I will assume that the no. of moles given refers to equilibrium moles. Since the volume is 1L we can write:

$\textsf{\left[{H}^{+}\right] = 6.31 \times {10}^{- 5} \times \frac{0.3}{0.35} = 5.4 \times {10}^{- 5} \textcolor{w h i t e}{x} \text{mol/l}}$

$\textsf{p H = - \log \left[{H}^{+}\right] = - \log \left(5.4 \times {10}^{- 5}\right) = 4.26}$

Now a small amount of HCl is added.
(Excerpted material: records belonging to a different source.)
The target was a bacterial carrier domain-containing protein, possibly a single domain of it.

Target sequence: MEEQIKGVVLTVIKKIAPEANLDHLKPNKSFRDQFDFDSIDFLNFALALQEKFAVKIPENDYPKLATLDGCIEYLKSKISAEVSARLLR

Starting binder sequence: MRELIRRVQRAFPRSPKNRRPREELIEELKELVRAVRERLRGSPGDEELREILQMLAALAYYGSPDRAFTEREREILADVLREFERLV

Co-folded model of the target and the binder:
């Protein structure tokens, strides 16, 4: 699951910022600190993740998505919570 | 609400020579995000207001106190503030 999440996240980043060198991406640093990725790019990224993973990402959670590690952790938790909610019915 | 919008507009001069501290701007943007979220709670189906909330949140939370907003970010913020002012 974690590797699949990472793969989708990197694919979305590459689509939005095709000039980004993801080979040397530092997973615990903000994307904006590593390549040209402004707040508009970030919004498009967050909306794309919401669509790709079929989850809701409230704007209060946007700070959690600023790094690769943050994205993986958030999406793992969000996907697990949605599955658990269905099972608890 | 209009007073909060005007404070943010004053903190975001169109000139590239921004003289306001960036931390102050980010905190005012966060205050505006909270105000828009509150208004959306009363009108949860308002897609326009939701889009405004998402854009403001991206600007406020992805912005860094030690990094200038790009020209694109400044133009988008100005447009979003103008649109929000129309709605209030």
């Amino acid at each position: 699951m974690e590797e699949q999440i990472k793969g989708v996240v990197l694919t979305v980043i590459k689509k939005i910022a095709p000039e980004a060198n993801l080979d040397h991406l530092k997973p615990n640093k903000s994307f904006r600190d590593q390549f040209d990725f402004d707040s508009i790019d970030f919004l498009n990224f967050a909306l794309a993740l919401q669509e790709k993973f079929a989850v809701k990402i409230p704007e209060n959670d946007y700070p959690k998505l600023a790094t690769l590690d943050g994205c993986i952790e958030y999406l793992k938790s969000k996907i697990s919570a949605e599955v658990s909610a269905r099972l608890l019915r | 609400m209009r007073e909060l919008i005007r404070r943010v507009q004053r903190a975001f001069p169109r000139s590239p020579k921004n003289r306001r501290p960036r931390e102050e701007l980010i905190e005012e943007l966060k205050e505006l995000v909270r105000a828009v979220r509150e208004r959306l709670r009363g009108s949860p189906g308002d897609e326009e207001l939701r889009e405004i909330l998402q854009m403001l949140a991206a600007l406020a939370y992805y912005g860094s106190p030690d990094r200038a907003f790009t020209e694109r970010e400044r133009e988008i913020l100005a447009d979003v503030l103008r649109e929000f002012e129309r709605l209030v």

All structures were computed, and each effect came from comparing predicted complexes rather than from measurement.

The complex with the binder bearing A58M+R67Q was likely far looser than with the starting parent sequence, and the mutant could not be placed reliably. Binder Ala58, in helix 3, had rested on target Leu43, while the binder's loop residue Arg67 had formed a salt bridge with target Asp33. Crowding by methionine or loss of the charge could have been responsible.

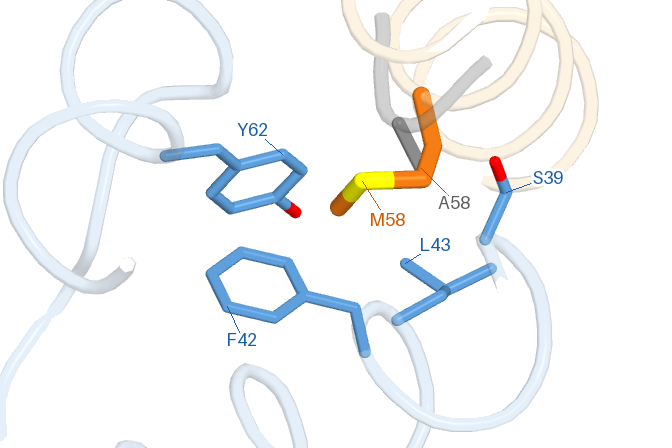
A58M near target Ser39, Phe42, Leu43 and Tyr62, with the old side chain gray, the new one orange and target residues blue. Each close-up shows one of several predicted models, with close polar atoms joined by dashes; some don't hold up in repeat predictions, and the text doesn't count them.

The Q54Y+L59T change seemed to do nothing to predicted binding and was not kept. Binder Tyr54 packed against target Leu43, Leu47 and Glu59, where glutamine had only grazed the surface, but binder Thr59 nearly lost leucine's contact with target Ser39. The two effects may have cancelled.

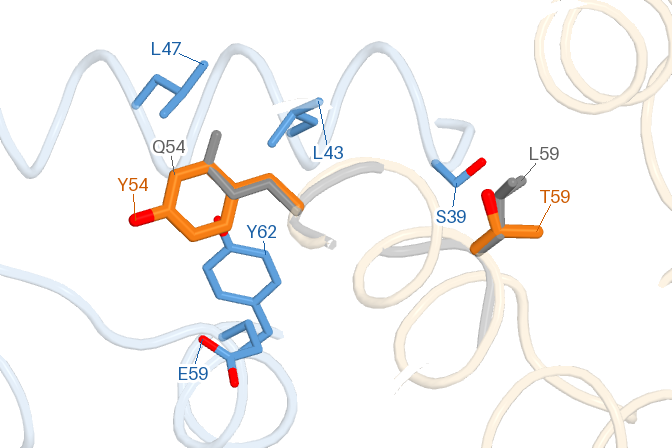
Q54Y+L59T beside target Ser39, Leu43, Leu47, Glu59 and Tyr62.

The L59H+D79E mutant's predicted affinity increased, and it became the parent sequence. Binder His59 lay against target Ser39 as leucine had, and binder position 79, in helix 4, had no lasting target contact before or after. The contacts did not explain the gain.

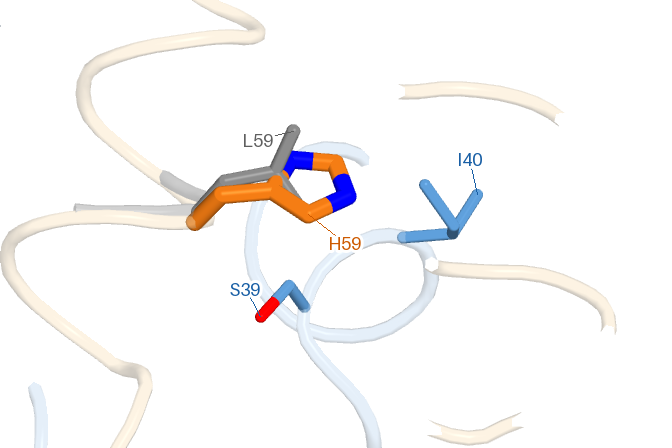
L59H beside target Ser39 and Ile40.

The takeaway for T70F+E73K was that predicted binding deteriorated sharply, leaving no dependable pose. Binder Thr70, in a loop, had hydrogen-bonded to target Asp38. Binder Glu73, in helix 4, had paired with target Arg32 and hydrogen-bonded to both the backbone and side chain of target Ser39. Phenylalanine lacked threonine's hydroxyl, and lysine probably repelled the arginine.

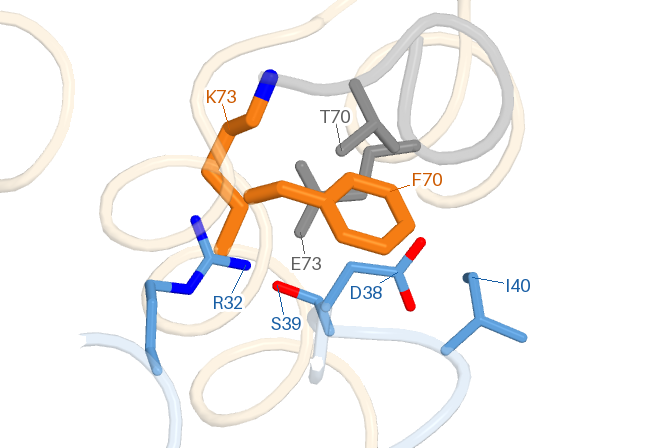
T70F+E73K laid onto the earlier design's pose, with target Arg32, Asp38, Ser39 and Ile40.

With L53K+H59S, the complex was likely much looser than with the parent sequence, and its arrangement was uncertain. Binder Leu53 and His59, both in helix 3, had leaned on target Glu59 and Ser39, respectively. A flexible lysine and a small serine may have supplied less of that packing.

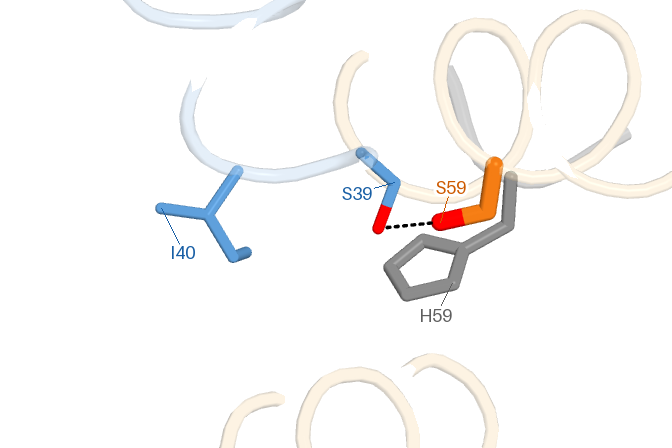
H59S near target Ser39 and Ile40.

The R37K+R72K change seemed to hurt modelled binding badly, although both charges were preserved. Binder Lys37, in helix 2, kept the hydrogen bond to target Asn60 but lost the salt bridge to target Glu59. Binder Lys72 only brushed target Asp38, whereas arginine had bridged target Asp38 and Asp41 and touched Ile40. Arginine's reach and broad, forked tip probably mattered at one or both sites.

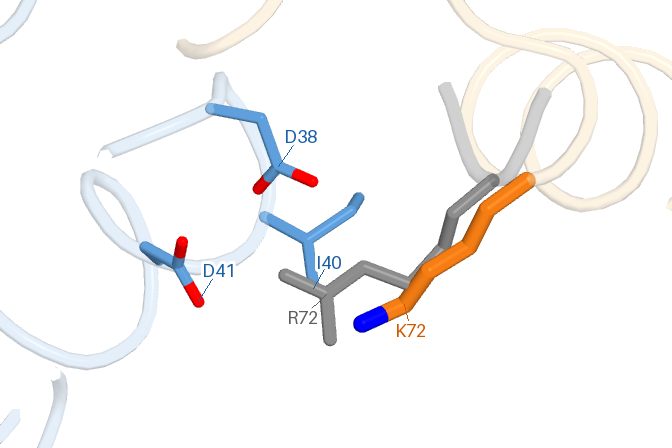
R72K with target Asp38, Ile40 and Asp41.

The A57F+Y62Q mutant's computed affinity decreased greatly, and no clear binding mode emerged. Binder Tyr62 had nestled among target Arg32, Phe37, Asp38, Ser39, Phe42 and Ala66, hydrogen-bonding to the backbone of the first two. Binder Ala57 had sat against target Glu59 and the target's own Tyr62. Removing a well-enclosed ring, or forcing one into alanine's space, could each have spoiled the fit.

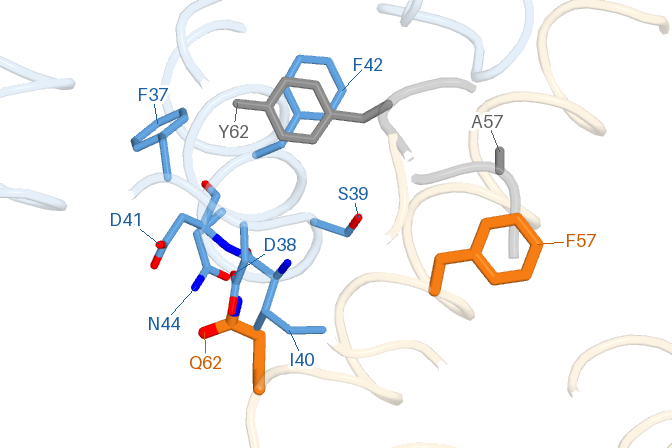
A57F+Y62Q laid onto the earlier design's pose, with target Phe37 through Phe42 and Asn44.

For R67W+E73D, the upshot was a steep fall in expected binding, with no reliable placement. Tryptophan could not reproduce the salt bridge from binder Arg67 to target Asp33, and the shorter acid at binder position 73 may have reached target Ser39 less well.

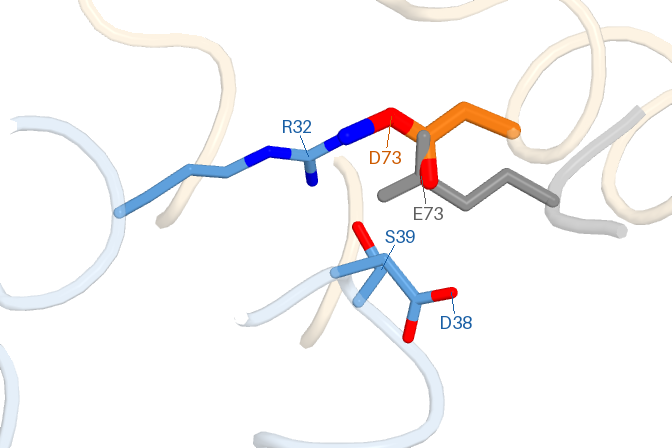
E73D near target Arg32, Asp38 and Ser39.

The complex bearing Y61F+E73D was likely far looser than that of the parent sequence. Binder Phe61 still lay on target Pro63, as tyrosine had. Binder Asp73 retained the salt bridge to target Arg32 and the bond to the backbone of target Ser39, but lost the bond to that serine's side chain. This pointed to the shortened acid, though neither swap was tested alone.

We have a buffer solution here with a large reserve of benzoate ions which can absorb the addition of small amounts of $\textsf{{H}^{+}}$ ions :

$\textsf{{C}_{6} {H}_{5} C O {O}^{-} + {H}^{+} \rightarrow {C}_{6} {H}_{5} C O O H}$

If we add 0.05 moles of $\textsf{{H}^{+}}$ ions you can see that 0.05 moles of benzoate ions will be consumed and 0.05 moles of benzoic acid will be formed.

So we can say:

$\textsf{{n}_{{C}_{6} {H}_{5} C O {O}^{-}} = 0.35 - 0.05 = 0.3}$

and

$\textsf{{n}_{{C}_{6} {H}_{5} C O O H} = 0.3 + 0.05 = 0.35}$

There may be a volume change on mixing but this does not matter as the volume is common to acid and co - base so cancels.

We can now put these values into our original expression for $\textsf{\left[{H}^{+}\right] \Rightarrow}$

$\textsf{\left[{H}^{+}\right] = 6.31 \times {10}^{- 5} \times \frac{0.35}{0.3} = 7.36 \times {10}^{- 5} \textcolor{w h i t e}{x} \text{mol/l}}$

$\therefore$$\textsf{p H = - \log \left(7.36 \times {10}^{- 5}\right) = 4.1}$

You can see that the buffer has worked since the pH has fallen only very slightly.